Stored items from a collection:
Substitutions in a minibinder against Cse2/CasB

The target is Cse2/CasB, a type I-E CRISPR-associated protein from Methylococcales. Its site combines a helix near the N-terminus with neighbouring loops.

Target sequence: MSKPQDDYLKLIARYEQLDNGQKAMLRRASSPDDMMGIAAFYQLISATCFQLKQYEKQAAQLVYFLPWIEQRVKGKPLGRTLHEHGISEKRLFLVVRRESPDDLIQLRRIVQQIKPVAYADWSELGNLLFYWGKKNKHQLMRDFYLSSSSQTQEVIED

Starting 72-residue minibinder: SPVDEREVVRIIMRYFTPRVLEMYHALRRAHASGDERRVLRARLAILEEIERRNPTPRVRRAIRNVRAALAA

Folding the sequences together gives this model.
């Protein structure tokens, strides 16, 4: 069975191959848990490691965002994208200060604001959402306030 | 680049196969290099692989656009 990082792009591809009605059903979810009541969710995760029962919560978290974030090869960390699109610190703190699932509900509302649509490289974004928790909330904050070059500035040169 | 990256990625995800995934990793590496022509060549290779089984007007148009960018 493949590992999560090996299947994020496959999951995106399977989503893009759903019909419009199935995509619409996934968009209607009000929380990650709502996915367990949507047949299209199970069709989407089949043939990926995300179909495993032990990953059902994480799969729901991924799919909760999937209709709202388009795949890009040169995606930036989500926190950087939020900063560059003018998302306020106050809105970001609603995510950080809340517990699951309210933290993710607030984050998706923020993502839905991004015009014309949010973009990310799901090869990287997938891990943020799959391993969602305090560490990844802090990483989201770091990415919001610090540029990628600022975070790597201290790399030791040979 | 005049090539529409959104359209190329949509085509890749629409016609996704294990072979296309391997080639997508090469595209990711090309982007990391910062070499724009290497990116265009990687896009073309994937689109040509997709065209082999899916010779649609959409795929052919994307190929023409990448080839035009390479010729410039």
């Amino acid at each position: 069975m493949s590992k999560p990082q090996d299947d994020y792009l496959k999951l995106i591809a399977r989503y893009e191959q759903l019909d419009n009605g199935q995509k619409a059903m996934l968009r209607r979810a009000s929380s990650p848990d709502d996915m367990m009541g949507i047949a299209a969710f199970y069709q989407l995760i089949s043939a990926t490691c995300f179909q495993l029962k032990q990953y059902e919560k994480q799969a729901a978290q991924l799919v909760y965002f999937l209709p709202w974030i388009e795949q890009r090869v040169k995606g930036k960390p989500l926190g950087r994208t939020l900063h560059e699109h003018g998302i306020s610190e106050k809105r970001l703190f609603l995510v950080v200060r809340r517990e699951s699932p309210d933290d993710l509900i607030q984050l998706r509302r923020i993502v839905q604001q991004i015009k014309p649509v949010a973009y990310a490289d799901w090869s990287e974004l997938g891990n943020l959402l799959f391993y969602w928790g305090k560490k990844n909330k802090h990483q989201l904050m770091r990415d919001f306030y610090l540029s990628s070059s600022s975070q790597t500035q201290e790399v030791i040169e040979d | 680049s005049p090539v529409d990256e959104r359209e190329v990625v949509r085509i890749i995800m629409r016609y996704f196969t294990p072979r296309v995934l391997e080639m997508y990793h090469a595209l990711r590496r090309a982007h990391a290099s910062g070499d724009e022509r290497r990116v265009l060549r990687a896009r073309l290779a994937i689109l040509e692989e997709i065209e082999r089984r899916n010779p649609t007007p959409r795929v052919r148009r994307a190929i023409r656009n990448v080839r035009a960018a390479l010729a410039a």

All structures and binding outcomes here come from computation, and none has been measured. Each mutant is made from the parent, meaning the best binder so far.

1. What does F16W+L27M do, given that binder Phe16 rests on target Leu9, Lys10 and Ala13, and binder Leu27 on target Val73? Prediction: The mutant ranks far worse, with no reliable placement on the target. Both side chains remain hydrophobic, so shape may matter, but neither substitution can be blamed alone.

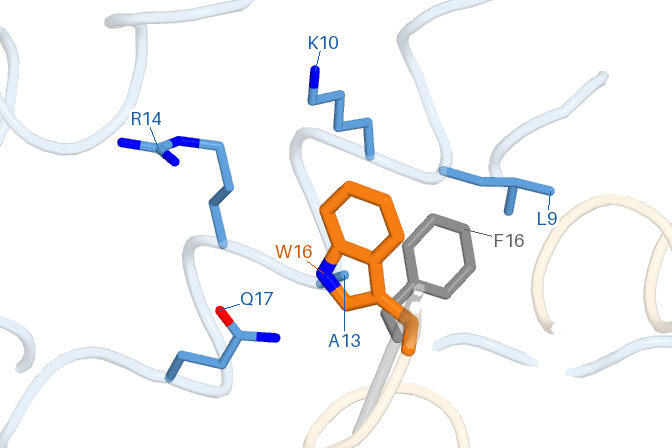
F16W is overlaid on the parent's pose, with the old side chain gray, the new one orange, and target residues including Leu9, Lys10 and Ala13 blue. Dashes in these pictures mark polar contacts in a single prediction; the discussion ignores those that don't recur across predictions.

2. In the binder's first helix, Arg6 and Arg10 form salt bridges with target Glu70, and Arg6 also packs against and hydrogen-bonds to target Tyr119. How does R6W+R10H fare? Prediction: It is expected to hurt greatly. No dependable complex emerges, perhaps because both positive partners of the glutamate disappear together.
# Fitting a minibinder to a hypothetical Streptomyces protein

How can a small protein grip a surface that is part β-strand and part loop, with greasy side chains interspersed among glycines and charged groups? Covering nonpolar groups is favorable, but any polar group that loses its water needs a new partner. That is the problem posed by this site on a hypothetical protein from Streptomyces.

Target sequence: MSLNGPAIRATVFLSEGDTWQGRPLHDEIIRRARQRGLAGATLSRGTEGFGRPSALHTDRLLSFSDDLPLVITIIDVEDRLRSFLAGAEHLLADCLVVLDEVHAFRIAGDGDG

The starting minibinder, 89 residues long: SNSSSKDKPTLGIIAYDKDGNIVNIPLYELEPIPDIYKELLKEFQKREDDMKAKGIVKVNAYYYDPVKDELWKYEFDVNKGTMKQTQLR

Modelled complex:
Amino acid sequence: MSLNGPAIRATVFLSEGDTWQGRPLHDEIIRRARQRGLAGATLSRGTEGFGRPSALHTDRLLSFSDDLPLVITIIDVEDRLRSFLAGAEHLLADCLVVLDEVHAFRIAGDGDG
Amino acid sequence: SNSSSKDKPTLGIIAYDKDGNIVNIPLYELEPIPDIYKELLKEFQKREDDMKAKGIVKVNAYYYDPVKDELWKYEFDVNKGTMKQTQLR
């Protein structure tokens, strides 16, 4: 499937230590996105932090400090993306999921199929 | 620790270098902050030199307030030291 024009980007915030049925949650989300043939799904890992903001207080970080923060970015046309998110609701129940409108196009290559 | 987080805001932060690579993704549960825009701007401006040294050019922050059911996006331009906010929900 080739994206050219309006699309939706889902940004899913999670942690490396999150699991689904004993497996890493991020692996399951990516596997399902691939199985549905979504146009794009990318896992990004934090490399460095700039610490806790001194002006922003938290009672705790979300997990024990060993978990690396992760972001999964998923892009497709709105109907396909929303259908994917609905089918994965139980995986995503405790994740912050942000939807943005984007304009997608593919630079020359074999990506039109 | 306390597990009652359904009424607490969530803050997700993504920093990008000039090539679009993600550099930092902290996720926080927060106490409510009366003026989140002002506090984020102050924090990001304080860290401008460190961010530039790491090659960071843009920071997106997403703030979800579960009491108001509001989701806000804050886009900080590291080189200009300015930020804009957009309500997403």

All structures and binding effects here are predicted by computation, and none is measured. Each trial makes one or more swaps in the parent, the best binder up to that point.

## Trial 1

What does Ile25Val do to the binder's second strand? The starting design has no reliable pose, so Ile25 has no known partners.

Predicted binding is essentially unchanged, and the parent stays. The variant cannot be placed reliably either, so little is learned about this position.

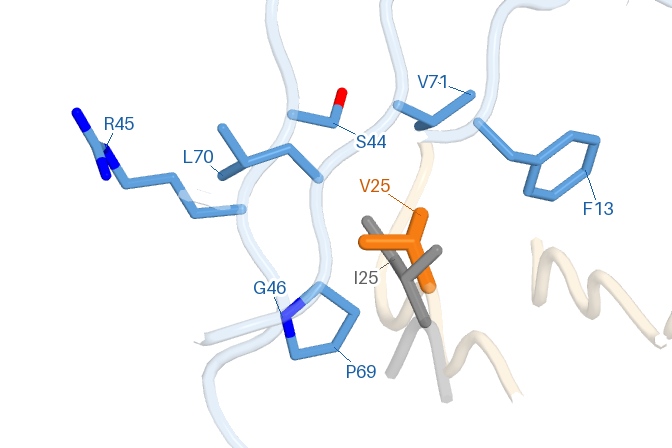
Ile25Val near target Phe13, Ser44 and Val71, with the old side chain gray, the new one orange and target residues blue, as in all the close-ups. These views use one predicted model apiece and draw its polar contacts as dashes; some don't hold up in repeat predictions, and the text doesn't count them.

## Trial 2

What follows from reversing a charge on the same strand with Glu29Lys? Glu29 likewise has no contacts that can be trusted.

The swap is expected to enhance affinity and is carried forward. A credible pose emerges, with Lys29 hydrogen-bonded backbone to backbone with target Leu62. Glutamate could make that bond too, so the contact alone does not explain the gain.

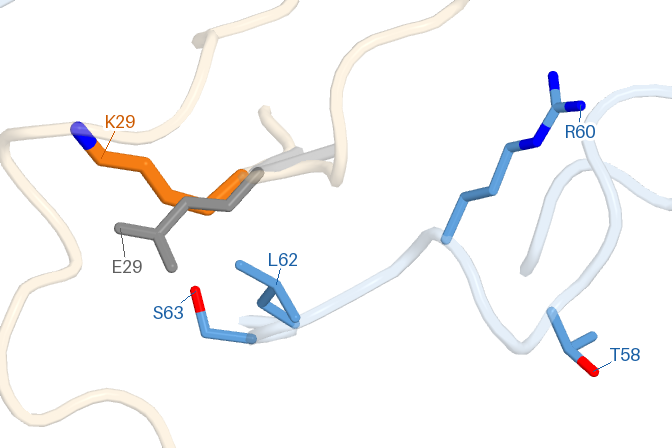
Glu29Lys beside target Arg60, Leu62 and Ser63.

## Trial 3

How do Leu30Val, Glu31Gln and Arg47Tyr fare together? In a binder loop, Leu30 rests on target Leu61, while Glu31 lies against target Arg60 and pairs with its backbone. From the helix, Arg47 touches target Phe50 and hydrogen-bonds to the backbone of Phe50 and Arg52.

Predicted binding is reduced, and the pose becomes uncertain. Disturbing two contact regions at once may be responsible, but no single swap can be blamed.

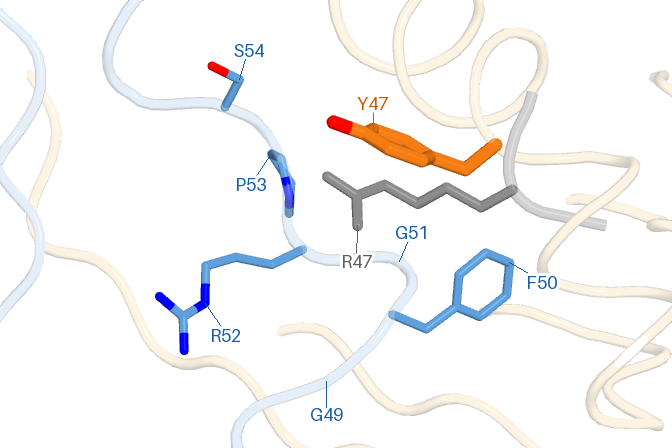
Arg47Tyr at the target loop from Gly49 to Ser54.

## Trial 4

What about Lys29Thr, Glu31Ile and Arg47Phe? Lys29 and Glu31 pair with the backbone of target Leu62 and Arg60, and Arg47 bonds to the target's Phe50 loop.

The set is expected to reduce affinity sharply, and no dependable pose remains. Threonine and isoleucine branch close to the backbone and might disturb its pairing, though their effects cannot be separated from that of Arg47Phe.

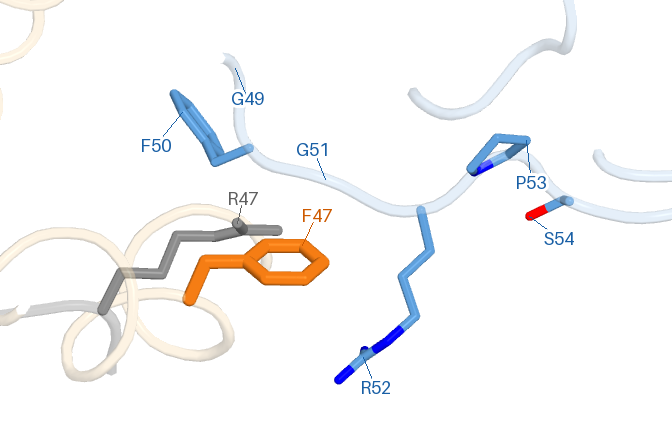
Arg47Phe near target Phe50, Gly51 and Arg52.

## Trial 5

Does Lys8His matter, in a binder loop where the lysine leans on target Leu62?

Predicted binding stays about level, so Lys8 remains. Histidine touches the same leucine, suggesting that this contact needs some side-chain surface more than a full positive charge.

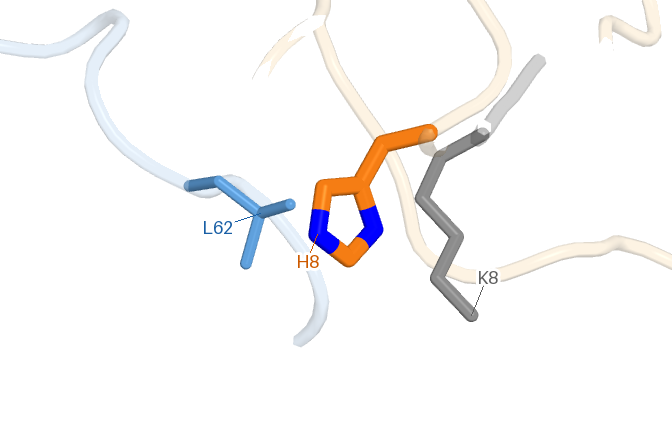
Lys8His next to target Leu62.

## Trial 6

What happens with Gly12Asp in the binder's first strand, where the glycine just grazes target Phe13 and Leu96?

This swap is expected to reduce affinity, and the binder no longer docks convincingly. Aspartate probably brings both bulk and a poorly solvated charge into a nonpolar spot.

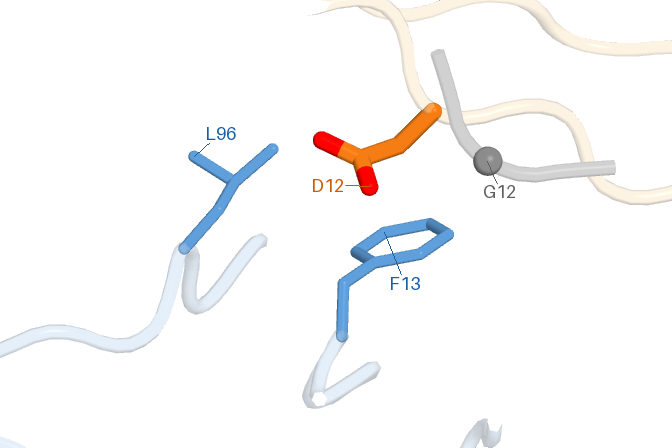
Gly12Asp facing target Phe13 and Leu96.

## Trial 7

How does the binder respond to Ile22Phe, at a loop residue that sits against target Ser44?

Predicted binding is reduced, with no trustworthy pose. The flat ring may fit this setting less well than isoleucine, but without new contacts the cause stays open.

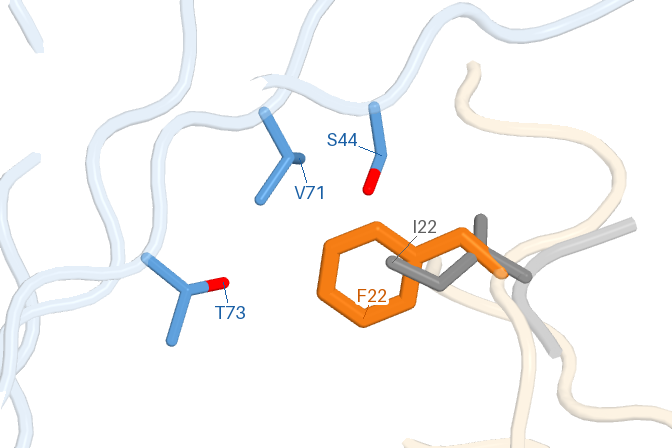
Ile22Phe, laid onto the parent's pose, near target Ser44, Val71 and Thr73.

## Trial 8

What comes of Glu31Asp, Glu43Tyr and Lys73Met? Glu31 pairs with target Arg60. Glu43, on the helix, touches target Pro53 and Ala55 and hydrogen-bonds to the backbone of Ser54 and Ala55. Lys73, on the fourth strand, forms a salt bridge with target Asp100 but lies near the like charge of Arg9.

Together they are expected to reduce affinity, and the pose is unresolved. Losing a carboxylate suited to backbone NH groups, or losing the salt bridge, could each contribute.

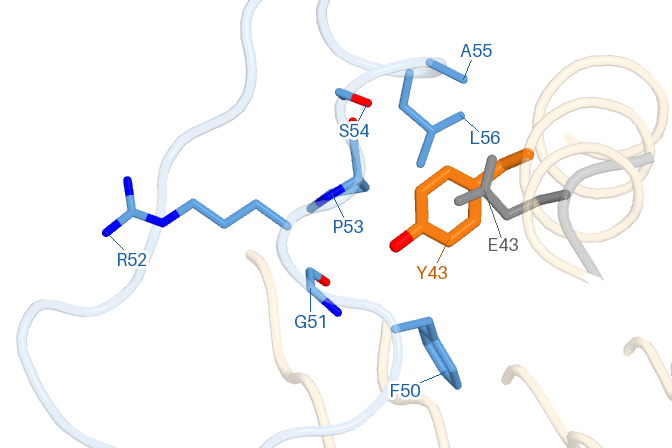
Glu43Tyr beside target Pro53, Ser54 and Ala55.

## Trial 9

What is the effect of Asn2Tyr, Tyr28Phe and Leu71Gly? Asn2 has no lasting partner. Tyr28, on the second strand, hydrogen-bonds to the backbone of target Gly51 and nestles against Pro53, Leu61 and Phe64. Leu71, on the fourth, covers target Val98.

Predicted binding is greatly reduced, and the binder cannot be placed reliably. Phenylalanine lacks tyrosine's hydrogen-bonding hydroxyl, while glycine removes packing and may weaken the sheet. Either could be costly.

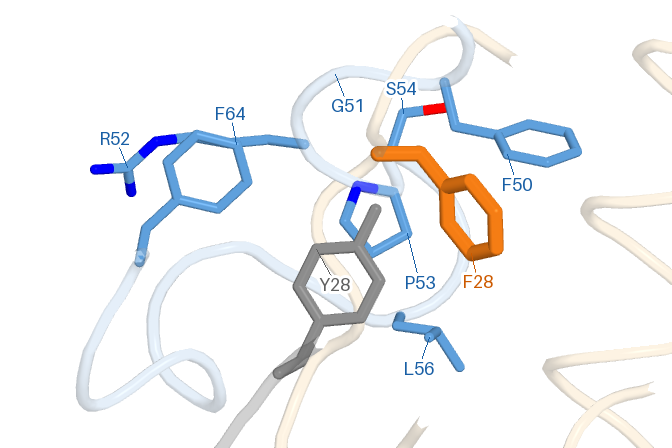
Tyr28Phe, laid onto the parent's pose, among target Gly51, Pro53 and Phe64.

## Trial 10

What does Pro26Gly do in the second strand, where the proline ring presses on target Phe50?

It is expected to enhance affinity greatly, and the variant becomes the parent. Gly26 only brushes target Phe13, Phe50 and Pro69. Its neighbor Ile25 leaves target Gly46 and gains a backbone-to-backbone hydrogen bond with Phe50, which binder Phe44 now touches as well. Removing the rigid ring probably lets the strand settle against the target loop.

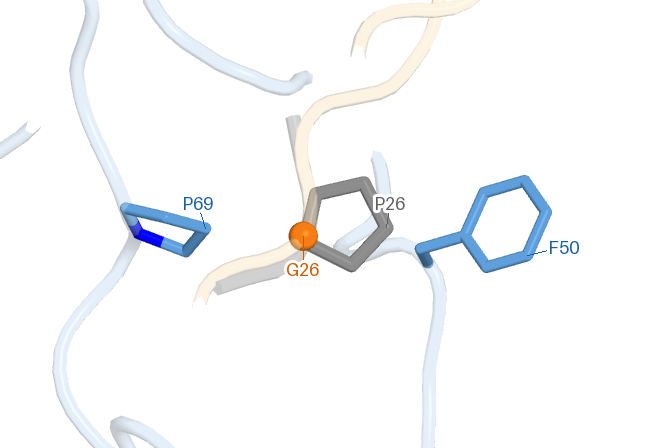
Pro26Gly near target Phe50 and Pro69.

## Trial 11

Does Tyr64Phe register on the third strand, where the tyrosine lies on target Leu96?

Description of the task » Filter the data for the string "could" and copy every line that has it.

Problem solution »
The swap is expected to enhance affinity and is carried forward. A credible pose emerges, with Lys29 hydrogen-bonded backbone to backbone with target Leu62. Glutamate could make that bond too, so the contact alone does not explain the gain.
Together they are expected to reduce affinity, and the pose is unresolved. Losing a carboxylate suited to backbone NH groups, or losing the salt bridge, could each contribute.
Predicted binding is greatly reduced, and the binder cannot be placed reliably. Phenylalanine lacks tyrosine's hydrogen-bonding hydroxyl, while glycine removes packing and may weaken the sheet. Either could be costly.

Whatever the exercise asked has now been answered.